Records from a data collection:
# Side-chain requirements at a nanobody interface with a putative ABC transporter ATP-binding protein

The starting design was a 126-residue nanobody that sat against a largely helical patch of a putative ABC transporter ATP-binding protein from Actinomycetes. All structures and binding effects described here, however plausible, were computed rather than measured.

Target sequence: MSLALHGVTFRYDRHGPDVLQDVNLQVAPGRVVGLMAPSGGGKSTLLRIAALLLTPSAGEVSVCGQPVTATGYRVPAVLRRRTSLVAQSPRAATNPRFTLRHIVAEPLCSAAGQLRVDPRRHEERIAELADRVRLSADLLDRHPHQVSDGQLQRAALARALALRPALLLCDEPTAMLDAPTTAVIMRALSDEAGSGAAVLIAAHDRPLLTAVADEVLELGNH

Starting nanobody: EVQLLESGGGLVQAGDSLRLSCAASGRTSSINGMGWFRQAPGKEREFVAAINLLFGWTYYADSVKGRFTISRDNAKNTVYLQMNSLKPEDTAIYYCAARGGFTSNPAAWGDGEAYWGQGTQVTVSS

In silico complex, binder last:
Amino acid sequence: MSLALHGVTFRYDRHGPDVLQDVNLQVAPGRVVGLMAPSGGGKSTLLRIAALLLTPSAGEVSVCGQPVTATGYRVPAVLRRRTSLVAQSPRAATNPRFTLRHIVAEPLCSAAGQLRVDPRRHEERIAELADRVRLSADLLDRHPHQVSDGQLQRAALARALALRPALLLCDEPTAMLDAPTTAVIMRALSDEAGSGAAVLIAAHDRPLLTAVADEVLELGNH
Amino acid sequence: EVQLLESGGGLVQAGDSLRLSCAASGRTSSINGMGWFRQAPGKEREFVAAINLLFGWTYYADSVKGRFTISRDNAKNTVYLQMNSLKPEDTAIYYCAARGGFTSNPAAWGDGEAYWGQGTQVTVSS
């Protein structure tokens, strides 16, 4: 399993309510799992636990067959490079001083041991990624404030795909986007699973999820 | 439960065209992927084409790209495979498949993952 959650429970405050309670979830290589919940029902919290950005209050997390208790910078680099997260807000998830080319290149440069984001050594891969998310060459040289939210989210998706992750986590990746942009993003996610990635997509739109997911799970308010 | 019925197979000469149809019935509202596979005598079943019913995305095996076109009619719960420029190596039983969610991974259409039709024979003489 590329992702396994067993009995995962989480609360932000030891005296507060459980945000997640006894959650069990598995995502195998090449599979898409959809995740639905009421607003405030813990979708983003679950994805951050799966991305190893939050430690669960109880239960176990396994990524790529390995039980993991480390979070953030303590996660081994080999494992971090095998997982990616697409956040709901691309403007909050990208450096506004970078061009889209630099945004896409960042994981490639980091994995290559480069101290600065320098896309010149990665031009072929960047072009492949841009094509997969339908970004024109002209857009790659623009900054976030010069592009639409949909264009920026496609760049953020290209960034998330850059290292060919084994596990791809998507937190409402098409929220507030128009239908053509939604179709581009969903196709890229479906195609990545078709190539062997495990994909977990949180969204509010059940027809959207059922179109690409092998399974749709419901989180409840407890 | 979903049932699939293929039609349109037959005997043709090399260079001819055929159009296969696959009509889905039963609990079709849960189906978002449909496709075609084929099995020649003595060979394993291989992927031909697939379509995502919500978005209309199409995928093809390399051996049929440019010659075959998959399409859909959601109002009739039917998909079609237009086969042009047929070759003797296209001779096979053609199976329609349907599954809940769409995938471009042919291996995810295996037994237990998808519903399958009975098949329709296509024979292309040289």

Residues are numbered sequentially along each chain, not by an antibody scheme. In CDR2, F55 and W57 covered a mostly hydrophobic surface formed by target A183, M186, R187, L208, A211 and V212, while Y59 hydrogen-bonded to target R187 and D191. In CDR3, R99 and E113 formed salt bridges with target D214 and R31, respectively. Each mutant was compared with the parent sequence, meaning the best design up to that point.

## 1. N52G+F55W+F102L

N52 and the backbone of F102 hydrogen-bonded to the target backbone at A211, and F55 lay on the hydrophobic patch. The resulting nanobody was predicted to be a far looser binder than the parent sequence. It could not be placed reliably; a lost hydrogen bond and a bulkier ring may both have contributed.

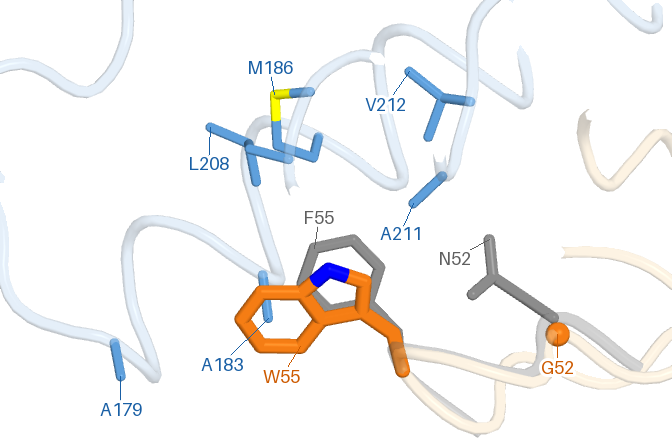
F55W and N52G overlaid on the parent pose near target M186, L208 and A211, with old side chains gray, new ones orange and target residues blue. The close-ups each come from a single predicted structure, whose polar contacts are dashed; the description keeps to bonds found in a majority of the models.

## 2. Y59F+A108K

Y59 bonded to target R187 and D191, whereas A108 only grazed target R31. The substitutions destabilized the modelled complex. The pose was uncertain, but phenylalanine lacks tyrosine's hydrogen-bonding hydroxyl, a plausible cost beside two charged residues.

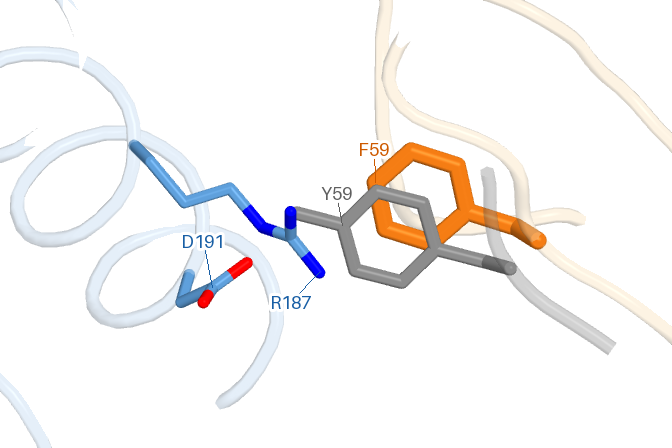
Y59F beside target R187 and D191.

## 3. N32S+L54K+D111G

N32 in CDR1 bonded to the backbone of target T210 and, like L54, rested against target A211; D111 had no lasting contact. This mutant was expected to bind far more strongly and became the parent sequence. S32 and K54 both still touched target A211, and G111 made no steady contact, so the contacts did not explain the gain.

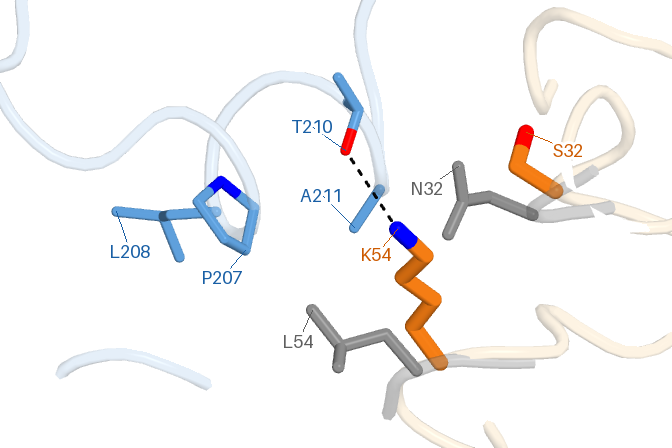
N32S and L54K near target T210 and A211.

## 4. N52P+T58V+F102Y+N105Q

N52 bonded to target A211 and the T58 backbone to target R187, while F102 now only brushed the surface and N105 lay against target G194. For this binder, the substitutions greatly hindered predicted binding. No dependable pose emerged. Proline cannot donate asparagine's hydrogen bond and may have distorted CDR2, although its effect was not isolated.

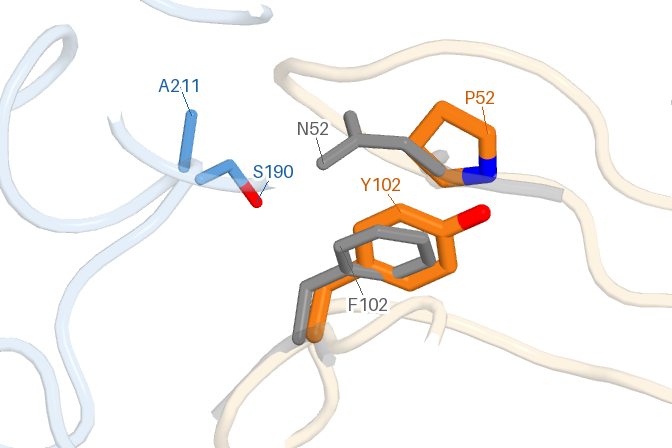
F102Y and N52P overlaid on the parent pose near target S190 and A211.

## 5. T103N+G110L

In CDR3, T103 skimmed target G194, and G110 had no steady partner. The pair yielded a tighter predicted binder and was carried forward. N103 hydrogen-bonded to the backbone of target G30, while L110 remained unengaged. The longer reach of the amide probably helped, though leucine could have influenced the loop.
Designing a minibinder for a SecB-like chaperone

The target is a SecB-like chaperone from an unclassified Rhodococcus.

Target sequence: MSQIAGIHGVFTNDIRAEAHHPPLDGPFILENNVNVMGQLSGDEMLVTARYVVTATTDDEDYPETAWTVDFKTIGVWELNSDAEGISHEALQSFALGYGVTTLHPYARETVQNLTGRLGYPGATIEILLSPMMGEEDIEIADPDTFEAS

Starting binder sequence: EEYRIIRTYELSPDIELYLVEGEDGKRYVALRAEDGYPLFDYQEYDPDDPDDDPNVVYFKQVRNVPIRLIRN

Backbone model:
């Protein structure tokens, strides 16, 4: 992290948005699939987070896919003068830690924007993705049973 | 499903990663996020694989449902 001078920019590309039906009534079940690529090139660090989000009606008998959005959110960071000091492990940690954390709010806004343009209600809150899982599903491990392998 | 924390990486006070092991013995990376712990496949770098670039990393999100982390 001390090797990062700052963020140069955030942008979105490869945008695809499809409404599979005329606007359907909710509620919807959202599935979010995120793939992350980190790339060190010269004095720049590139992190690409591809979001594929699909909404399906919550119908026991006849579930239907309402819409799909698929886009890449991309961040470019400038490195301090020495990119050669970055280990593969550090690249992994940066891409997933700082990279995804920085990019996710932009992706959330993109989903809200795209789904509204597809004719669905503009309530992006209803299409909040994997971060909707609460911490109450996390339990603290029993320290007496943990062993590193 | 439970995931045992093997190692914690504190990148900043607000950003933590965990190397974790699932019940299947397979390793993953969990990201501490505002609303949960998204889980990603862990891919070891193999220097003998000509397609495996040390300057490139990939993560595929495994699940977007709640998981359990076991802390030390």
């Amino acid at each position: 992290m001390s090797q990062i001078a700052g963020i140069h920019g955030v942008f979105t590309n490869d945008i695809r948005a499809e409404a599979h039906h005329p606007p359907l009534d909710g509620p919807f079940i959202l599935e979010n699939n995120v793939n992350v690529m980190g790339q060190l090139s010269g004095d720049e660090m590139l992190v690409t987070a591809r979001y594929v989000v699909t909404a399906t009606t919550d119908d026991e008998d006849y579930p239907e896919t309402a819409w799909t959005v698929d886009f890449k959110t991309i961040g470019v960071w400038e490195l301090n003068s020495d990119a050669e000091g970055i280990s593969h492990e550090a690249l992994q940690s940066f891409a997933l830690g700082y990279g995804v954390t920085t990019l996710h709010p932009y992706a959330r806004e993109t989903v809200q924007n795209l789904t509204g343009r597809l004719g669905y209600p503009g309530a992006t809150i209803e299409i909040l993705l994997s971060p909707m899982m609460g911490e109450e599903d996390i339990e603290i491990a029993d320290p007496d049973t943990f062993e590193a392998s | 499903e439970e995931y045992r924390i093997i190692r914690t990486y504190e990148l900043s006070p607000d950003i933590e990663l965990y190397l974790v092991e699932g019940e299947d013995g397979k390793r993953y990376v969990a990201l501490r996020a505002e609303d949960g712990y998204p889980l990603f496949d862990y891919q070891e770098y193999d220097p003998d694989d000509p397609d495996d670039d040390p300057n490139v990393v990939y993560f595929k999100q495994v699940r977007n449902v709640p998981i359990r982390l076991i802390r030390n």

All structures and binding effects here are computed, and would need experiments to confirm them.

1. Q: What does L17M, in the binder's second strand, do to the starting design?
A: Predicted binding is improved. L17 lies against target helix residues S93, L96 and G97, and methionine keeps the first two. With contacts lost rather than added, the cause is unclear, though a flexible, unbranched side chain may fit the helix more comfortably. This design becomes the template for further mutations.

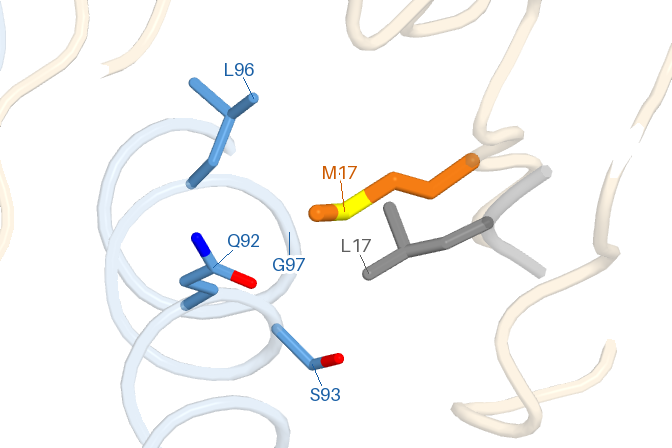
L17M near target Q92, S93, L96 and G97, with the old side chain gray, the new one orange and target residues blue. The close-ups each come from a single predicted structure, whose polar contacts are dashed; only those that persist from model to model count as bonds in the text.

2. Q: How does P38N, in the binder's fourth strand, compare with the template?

_ABOUT THIS TASK_: Quote exactly the first line of the data and every line after it through the one holding "The starting design was".

_YOUR SOLUTION_:
# Side-chain requirements at a nanobody interface with a putative ABC transporter ATP-binding protein

The starting design was a 126-residue nanobody that sat against a largely helical patch of a putative ABC transporter ATP-binding protein from Actinomycetes. All structures and binding effects described here, however plausible, were computed rather than measured.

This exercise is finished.